My point here is that it's not using Word or PowerPoint that really matters. It's the level of analysis. A strategic assessment should be written in word because it is a length and hopefully thoughtful review. A daily briefing of the status for the day ought to be a PowerPoint presentation because it has to change so quickly and focuses on a few key metrics.

To the extent that the DoD relies on PowerPoint it belies its lack of thoughtful analysis. I'm the first to acknowledge that technology does influence the message. And so using pervasiveness of PowerPoint reinforces this lack of thoughtful analysis, but it is not the root cause. Bureaucracies faced with overwhelming information and the need to react quickly are forced to boil the information down quickly and cheaply. Thus, the move toward PowerPoint. It's a consequence of a deeper problem. If the solution presented is merely switching to Word, then might just make the problem worse. It's not a technological problem. It's a human one.

What I find most interesting is that we have the mistaken belief that more information and better technology can solve our problems. Take the underwear bomber. The government had the info, but they couldn't connect the dots. Many think this is because we don't have the proper technology in place. And perhaps in this specific instance there is a way in which we could have linked databases so that this person would've been caught. But there will always be something else that won't be caught. Our biggest mistake in the War on Terror is the belief that technology will defeat what is a human problem.

Facial recognition software. Trace portal machines. The Total Information Awareness database. And now, body scanners. All these new technologies have enjoyed their day in the sun, immediately following terrorist attacks, as a potential magic bullet to keep us safe while traveling.

But repeatedly, gadget defenses have shown themselves to be costly, flawed and difficult to implement. Meanwhile, they take precious resources away from tried and true counterterrorism measures, like hiring more highly trained airline screeners or additional State Department officials.
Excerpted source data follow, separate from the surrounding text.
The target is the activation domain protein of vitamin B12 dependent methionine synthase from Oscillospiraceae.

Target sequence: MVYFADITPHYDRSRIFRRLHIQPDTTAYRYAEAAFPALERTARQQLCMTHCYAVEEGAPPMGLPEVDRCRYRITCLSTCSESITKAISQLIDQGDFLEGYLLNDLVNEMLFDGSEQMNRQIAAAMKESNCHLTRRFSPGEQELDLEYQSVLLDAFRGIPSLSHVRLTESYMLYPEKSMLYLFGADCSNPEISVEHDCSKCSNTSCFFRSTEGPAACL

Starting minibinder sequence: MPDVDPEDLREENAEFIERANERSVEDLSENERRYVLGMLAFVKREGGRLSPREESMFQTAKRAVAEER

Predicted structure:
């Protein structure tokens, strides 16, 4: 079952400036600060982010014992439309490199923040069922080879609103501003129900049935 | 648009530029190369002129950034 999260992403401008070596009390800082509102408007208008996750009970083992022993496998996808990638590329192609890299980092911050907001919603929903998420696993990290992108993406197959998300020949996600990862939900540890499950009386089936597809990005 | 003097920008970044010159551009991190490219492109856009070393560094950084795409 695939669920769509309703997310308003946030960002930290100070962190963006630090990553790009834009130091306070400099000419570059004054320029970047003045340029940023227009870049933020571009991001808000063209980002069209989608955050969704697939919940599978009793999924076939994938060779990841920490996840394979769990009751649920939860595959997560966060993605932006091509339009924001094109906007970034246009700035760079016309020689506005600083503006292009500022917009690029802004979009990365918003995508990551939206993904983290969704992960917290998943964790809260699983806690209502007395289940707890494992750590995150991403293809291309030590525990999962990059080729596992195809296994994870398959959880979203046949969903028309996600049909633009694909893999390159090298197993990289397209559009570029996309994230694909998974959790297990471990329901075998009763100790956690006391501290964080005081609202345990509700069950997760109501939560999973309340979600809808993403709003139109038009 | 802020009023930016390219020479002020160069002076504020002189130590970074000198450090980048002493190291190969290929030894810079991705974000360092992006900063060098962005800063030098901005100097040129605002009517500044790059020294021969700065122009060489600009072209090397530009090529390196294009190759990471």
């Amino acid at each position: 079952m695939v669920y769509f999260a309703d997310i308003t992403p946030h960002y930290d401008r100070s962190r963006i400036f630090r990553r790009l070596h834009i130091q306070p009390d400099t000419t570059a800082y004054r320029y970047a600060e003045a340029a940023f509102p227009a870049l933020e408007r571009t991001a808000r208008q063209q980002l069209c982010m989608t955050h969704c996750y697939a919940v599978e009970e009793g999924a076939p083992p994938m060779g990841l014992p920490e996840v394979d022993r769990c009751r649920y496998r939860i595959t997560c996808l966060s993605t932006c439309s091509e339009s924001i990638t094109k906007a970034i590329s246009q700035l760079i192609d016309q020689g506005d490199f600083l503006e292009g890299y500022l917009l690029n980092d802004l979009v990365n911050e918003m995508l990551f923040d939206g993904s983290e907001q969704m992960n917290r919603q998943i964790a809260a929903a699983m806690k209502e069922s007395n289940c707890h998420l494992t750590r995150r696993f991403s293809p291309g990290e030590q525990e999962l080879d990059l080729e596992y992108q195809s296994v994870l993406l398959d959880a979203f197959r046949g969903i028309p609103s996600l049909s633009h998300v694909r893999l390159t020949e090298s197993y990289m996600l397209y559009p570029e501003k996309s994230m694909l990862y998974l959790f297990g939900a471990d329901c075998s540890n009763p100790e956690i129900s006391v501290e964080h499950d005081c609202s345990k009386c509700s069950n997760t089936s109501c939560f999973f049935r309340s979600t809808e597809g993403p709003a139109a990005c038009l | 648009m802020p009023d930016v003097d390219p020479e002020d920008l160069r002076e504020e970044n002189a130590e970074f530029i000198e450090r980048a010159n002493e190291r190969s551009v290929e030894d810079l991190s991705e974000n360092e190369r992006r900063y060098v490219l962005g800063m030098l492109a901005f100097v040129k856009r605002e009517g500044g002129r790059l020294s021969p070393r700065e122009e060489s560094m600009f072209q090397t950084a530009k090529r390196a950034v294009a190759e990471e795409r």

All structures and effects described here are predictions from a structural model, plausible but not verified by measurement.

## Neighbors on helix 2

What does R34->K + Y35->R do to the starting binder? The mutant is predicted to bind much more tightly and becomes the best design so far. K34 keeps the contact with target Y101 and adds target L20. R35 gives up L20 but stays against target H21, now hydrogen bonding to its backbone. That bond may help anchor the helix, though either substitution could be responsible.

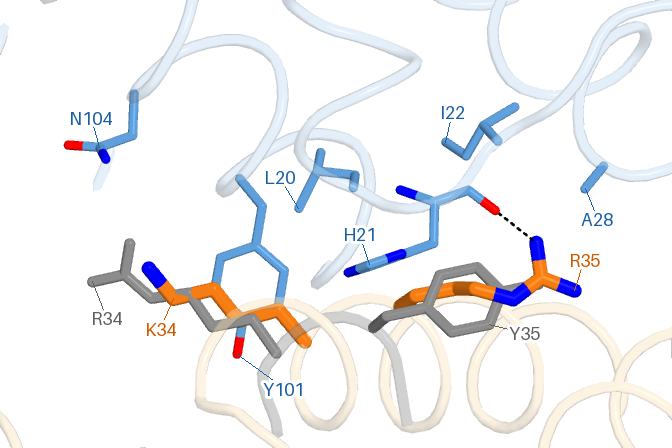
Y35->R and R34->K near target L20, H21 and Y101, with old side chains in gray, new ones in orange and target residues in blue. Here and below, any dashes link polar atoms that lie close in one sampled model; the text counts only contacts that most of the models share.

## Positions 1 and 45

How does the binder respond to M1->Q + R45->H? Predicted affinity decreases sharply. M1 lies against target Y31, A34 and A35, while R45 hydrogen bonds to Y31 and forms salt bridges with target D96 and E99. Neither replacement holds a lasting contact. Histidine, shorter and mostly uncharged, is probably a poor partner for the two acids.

I agree with this assessment. However, I fear that additional training to often is about reinforcing bureaucratic procedures and less on empowering individuals to call for further investigation of people acting "hinky." Reinforcement and reliance upon technical, bureaucratic procedures and technology to catch terrorists undermines exactly what we need to catch terrorists -- prudent use of human reasoning and intuition.

1 comment:

Withywindle said...

That NYT article on how the Afghan decision was made mentioned how persuasive the DoD maps were to the NSC council, Obama presiding, and how Hillary came out of one meeting demanding maps for the next. So the bureaucracies know their audience, and know (ahem) that visual rhetoric is more effective. Even for the Smart Guy at the top.

While I'm leery of PowerPoint, I have great faith in the power of our bureaucrats to be stupid in the full range of technologies.